III. OLAY VE OLGULAR
7. Başvuru formları ve eklerinde ifade edildiği şekliyle ilgili olaylar özetle şöyledir:
A. Arka Plan Bilgisi
8. Başvurucunun İsviçre"de yaşadığı dönemde M.Ö. ile birlikteliğinden iki çocuğu olmuştur.
9. M.Ö. tarafından başvurucu aleyhine çocukların başvurucudan olduğunun tespiti ve çocuklar için tazminat talebiyle İsviçre"de açılan davanın kabulüne karar verilmiştir. M.Ö. ve çocuklar tarafından söz konusu davanın tanınması ve tenfizi için Türkiye"de dava açılmıştır.
10.M.Ö. ve çocukların talebi üzerine Küçükçekmece 2. Aile Mahkemesi tarafından10/4/2018 tarihli karar ile 6284 sayılı Kanun kapsamında başvurucu aleyhine bir ay süreyle tedbir kararı verilmiştir.
B. Başvuruya Konu Dava Süreci
11. M.Ö. ve çocuklar tarafından bir önceki koruma kararının süresinin dolması üzerine 17/5/2018 tarihli dilekçe ile Küçükçekmece 5. Aile Mahkemesinden (5. Aile Mahkemesi) 6284 sayılı Kanun kapsamında koruma talep edilmiştir. Dilekçede, derdest olan tanıma ve tenfize ilişkin dava nedeniyle davacıların başvurucu tarafından rahatsız edilmeleri, psikolojik ve sözlü olarak baskıya maruz kalmaları sebebiyle hayatları ve vücut bütünlüğü açısından kendilerine bir zarar geleceğine dair endişe ve korku duydukları belirtilmiştir.

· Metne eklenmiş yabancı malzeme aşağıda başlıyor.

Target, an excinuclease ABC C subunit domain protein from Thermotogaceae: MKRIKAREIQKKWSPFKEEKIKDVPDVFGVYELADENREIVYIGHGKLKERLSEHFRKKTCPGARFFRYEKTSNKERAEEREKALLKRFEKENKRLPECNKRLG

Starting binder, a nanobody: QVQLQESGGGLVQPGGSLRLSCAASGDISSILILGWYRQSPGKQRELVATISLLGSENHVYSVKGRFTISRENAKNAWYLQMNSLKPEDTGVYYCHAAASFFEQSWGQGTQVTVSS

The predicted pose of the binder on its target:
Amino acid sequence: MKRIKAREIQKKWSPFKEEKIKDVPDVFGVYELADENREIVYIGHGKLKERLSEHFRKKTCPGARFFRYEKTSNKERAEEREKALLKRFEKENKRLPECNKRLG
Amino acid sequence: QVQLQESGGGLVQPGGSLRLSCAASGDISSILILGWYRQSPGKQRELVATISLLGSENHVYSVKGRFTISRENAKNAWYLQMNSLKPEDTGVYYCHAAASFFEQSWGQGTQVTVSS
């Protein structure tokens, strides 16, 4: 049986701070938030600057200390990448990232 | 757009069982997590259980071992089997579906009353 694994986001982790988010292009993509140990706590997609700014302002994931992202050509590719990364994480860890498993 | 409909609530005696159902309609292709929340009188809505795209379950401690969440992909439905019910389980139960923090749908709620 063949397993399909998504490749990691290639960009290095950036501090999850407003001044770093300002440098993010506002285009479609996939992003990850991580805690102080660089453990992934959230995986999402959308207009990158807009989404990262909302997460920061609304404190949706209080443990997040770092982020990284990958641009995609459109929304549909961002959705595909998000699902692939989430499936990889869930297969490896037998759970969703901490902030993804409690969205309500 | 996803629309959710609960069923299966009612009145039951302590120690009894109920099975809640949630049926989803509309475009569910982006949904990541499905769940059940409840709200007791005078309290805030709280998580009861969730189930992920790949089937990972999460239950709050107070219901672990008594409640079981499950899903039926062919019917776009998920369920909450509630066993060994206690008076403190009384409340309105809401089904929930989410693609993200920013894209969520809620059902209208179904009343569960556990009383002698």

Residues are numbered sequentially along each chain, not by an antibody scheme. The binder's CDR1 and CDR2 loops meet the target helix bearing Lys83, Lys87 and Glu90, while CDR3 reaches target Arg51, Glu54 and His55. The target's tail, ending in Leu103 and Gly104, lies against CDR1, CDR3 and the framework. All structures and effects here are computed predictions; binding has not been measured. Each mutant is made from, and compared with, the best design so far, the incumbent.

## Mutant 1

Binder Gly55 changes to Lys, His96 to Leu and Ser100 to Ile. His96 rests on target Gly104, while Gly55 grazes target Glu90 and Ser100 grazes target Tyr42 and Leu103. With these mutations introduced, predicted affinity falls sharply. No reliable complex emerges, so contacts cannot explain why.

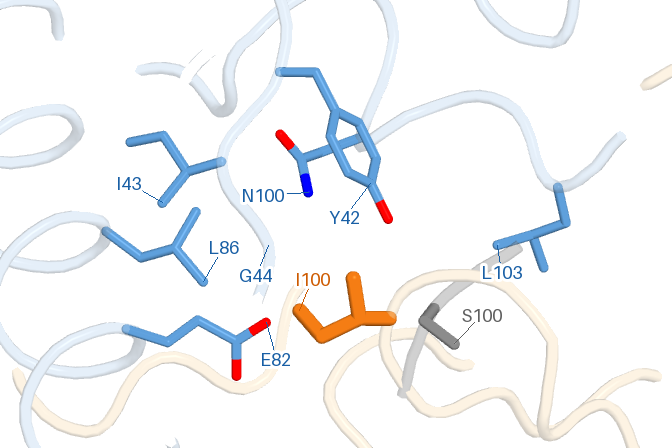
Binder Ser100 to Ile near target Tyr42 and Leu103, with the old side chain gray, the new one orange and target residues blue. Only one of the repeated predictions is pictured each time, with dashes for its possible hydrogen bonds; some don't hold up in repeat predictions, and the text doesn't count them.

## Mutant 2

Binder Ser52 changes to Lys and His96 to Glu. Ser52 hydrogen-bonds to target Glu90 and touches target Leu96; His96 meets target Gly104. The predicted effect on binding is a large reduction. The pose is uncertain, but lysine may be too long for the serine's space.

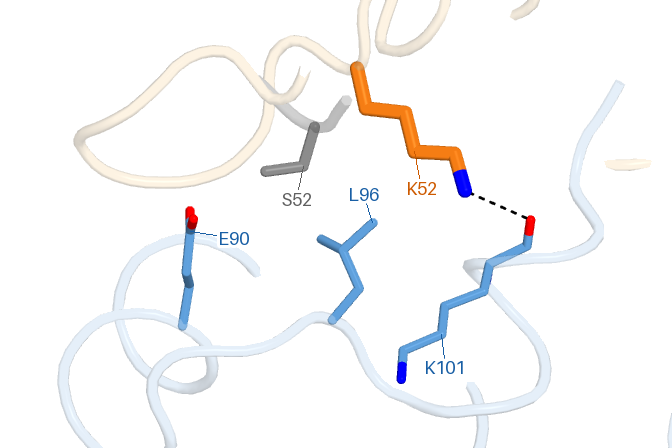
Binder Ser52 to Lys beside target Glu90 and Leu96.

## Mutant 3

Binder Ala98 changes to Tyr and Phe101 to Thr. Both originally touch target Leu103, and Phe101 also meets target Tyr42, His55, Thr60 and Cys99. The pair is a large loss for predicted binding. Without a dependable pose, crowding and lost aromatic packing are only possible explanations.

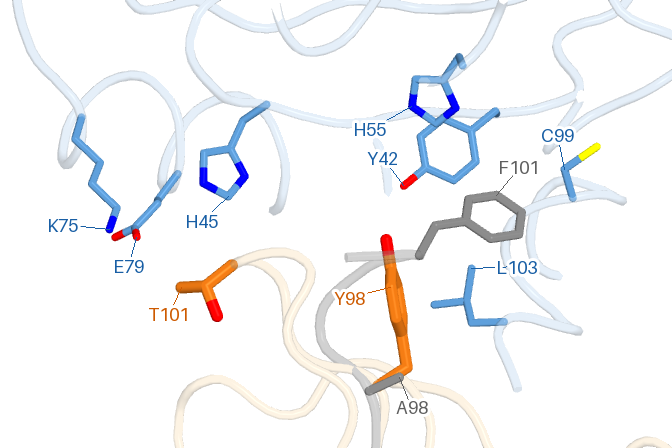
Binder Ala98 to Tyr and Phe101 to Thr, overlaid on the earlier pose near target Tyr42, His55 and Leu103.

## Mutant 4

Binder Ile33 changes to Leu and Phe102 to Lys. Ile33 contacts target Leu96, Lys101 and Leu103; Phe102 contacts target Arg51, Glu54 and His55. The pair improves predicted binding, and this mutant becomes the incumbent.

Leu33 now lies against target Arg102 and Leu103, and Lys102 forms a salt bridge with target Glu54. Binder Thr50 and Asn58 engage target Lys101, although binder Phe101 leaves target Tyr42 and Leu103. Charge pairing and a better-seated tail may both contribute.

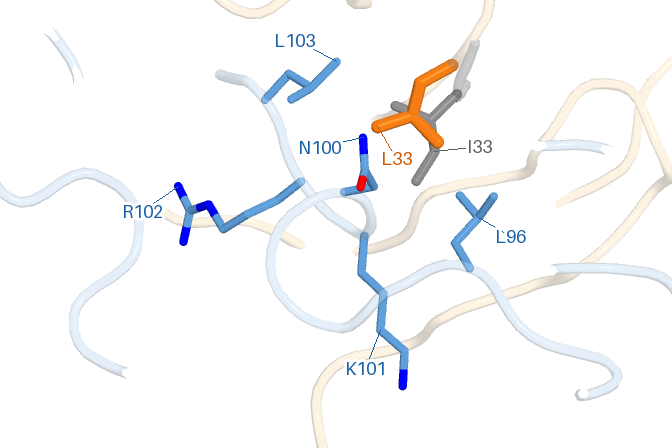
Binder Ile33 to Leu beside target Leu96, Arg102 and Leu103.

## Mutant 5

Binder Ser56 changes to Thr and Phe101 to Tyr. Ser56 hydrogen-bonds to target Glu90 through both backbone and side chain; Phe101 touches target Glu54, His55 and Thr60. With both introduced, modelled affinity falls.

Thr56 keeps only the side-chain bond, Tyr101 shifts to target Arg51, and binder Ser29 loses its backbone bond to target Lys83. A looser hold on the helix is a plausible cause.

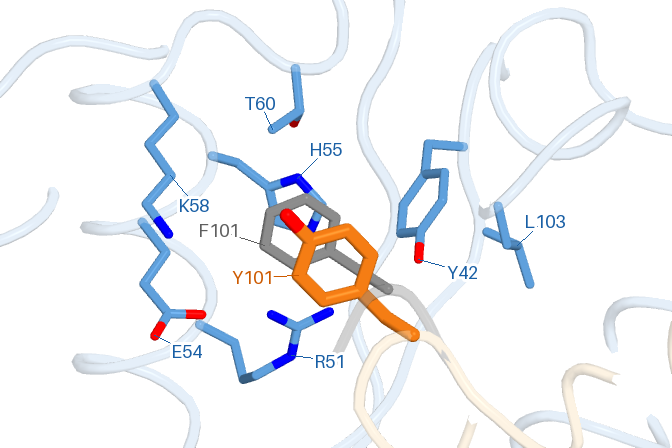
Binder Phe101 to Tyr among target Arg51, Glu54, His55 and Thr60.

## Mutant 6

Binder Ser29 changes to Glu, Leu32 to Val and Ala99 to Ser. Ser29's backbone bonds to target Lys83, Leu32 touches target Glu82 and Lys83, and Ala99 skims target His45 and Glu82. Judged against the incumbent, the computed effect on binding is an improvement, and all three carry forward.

12. 5. Aile Mahkemesinin 21/5/2018 tarihli kararı ile başvurucu hakkında 6284 sayılı Kanun’un 5. maddesinin (1) numaralı fıkrası kapsamında altı ay süreyle geçerli olmak üzere tedbir kararı verilmiştir. Karar gerekçesinde; başvurucunun davacılara karşı şiddet tehdidi, hakaret, aşağılama veya küçük düşürmeyi içeren söz ve davranışlarda bulunmaması, davacıların bulunduğu konuta, okula ve işyerine yaklaşmaması gerektiği belirtilmiştir. Ayrıca şiddete uğramamış olsa bile davacıların yakınlarına, tanıklarına yaklaşmamasına, şahsi eşyalarına ve ev eşyalarına zarar vermemesine, iletişim araçlarıyla veya sair surette rahatsız etmemesine karar verilmiştir.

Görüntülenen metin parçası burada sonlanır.